■ Input for this task
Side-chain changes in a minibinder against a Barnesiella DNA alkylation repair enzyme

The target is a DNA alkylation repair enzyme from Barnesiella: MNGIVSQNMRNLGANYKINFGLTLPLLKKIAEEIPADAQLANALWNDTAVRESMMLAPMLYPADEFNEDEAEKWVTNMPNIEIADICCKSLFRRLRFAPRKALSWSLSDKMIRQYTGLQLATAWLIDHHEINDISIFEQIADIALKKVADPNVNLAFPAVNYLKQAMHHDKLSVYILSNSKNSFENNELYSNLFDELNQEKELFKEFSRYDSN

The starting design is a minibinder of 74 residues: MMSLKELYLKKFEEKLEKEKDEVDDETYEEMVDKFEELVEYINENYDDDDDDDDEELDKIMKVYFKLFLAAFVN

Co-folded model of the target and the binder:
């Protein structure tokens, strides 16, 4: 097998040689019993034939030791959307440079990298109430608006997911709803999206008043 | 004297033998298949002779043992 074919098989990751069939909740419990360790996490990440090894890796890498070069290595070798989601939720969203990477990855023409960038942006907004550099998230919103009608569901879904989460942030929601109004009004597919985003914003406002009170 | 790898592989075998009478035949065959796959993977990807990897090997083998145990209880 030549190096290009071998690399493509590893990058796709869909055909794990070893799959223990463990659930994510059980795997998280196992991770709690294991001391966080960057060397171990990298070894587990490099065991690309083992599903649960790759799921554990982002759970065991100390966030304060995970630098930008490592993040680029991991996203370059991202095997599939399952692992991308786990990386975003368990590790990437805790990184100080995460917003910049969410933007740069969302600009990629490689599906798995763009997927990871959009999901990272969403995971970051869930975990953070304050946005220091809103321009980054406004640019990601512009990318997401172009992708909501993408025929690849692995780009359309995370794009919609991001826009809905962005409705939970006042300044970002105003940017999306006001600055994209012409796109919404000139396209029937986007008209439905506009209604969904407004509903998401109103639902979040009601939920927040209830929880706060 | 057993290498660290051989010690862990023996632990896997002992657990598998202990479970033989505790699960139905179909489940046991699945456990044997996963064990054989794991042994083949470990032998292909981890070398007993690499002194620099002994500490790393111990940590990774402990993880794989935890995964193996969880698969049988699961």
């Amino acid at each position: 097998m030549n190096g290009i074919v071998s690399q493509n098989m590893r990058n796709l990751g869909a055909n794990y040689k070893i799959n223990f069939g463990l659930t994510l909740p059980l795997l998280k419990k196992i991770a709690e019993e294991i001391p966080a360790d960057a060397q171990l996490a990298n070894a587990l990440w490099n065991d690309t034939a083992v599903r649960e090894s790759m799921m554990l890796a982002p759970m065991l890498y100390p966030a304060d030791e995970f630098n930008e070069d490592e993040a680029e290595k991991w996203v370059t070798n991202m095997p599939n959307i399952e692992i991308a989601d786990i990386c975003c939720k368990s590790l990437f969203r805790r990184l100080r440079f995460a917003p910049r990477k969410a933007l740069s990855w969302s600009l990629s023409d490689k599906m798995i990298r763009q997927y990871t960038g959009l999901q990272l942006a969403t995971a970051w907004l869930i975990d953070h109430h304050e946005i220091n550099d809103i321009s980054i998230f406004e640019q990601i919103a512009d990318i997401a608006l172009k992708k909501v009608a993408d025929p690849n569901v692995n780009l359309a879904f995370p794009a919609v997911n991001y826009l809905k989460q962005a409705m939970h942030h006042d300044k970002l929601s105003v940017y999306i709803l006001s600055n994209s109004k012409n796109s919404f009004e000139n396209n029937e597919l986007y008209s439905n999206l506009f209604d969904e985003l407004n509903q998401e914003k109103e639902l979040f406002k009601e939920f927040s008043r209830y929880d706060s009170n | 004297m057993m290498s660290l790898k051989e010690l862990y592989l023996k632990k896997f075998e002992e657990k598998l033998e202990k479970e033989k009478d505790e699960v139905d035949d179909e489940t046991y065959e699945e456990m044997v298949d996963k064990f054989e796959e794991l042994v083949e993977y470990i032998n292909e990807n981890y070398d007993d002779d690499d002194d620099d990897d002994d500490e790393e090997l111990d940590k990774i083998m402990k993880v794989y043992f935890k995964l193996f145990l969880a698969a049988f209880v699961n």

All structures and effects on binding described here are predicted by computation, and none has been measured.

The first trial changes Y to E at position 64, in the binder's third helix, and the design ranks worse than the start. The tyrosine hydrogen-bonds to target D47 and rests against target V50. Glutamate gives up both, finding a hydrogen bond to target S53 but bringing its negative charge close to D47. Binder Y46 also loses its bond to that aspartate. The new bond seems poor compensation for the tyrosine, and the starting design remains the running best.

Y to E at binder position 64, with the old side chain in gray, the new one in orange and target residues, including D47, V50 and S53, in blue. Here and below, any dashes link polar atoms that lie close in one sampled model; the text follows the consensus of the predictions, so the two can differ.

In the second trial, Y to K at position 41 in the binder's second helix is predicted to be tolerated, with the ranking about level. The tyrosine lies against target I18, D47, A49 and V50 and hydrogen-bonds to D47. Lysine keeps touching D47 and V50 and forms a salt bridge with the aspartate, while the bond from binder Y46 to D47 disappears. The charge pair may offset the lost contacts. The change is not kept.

■ What to work on
Verbatim reproduction of the entries is required.

■ Answer box
Side-chain changes in a minibinder against a Barnesiella DNA alkylation repair enzyme

The target is a DNA alkylation repair enzyme from Barnesiella: MNGIVSQNMRNLGANYKINFGLTLPLLKKIAEEIPADAQLANALWNDTAVRESMMLAPMLYPADEFNEDEAEKWVTNMPNIEIADICCKSLFRRLRFAPRKALSWSLSDKMIRQYTGLQLATAWLIDHHEINDISIFEQIADIALKKVADPNVNLAFPAVNYLKQAMHHDKLSVYILSNSKNSFENNELYSNLFDELNQEKELFKEFSRYDSN

The starting design is a minibinder of 74 residues: MMSLKELYLKKFEEKLEKEKDEVDDETYEEMVDKFEELVEYINENYDDDDDDDDEELDKIMKVYFKLFLAAFVN

Co-folded model of the target and the binder:
């Protein structure tokens, strides 16, 4: 097998040689019993034939030791959307440079990298109430608006997911709803999206008043 | 004297033998298949002779043992 074919098989990751069939909740419990360790996490990440090894890796890498070069290595070798989601939720969203990477990855023409960038942006907004550099998230919103009608569901879904989460942030929601109004009004597919985003914003406002009170 | 790898592989075998009478035949065959796959993977990807990897090997083998145990209880 030549190096290009071998690399493509590893990058796709869909055909794990070893799959223990463990659930994510059980795997998280196992991770709690294991001391966080960057060397171990990298070894587990490099065991690309083992599903649960790759799921554990982002759970065991100390966030304060995970630098930008490592993040680029991991996203370059991202095997599939399952692992991308786990990386975003368990590790990437805790990184100080995460917003910049969410933007740069969302600009990629490689599906798995763009997927990871959009999901990272969403995971970051869930975990953070304050946005220091809103321009980054406004640019990601512009990318997401172009992708909501993408025929690849692995780009359309995370794009919609991001826009809905962005409705939970006042300044970002105003940017999306006001600055994209012409796109919404000139396209029937986007008209439905506009209604969904407004509903998401109103639902979040009601939920927040209830929880706060 | 057993290498660290051989010690862990023996632990896997002992657990598998202990479970033989505790699960139905179909489940046991699945456990044997996963064990054989794991042994083949470990032998292909981890070398007993690499002194620099002994500490790393111990940590990774402990993880794989935890995964193996969880698969049988699961």
């Amino acid at each position: 097998m030549n190096g290009i074919v071998s690399q493509n098989m590893r990058n796709l990751g869909a055909n794990y040689k070893i799959n223990f069939g463990l659930t994510l909740p059980l795997l998280k419990k196992i991770a709690e019993e294991i001391p966080a360790d960057a060397q171990l996490a990298n070894a587990l990440w490099n065991d690309t034939a083992v599903r649960e090894s790759m799921m554990l890796a982002p759970m065991l890498y100390p966030a304060d030791e995970f630098n930008e070069d490592e993040a680029e290595k991991w996203v370059t070798n991202m095997p599939n959307i399952e692992i991308a989601d786990i990386c975003c939720k368990s590790l990437f969203r805790r990184l100080r440079f995460a917003p910049r990477k969410a933007l740069s990855w969302s600009l990629s023409d490689k599906m798995i990298r763009q997927y990871t960038g959009l999901q990272l942006a969403t995971a970051w907004l869930i975990d953070h109430h304050e946005i220091n550099d809103i321009s980054i998230f406004e640019q990601i919103a512009d990318i997401a608006l172009k992708k909501v009608a993408d025929p690849n569901v692995n780009l359309a879904f995370p794009a919609v997911n991001y826009l809905k989460q962005a409705m939970h942030h006042d300044k970002l929601s105003v940017y999306i709803l006001s600055n994209s109004k012409n796109s919404f009004e000139n396209n029937e597919l986007y008209s439905n999206l506009f209604d969904e985003l407004n509903q998401e914003k109103e639902l979040f406002k009601e939920f927040s008043r209830y929880d706060s009170n | 004297m057993m290498s660290l790898k051989e010690l862990y592989l023996k632990k896997f075998e002992e657990k598998l033998e202990k479970e033989k009478d505790e699960v139905d035949d179909e489940t046991y065959e699945e456990m044997v298949d996963k064990f054989e796959e794991l042994v083949e993977y470990i032998n292909e990807n981890y070398d007993d002779d690499d002194d620099d990897d002994d500490e790393e090997l111990d940590k990774i083998m402990k993880v794989y043992f935890k995964l193996f145990l969880a698969a049988f209880v699961n």

All structures and effects on binding described here are predicted by computation, and none has been measured.

The first trial changes Y to E at position 64, in the binder's third helix, and the design ranks worse than the start. The tyrosine hydrogen-bonds to target D47 and rests against target V50. Glutamate gives up both, finding a hydrogen bond to target S53 but bringing its negative charge close to D47. Binder Y46 also loses its bond to that aspartate. The new bond seems poor compensation for the tyrosine, and the starting design remains the running best.

Y to E at binder position 64, with the old side chain in gray, the new one in orange and target residues, including D47, V50 and S53, in blue. Here and below, any dashes link polar atoms that lie close in one sampled model; the text follows the consensus of the predictions, so the two can differ.

In the second trial, Y to K at position 41 in the binder's second helix is predicted to be tolerated, with the ranking about level. The tyrosine lies against target I18, D47, A49 and V50 and hydrogen-bonds to D47. Lysine keeps touching D47 and V50 and forms a salt bridge with the aspartate, while the bond from binder Y46 to D47 disappears. The charge pair may offset the lost contacts. The change is not kept.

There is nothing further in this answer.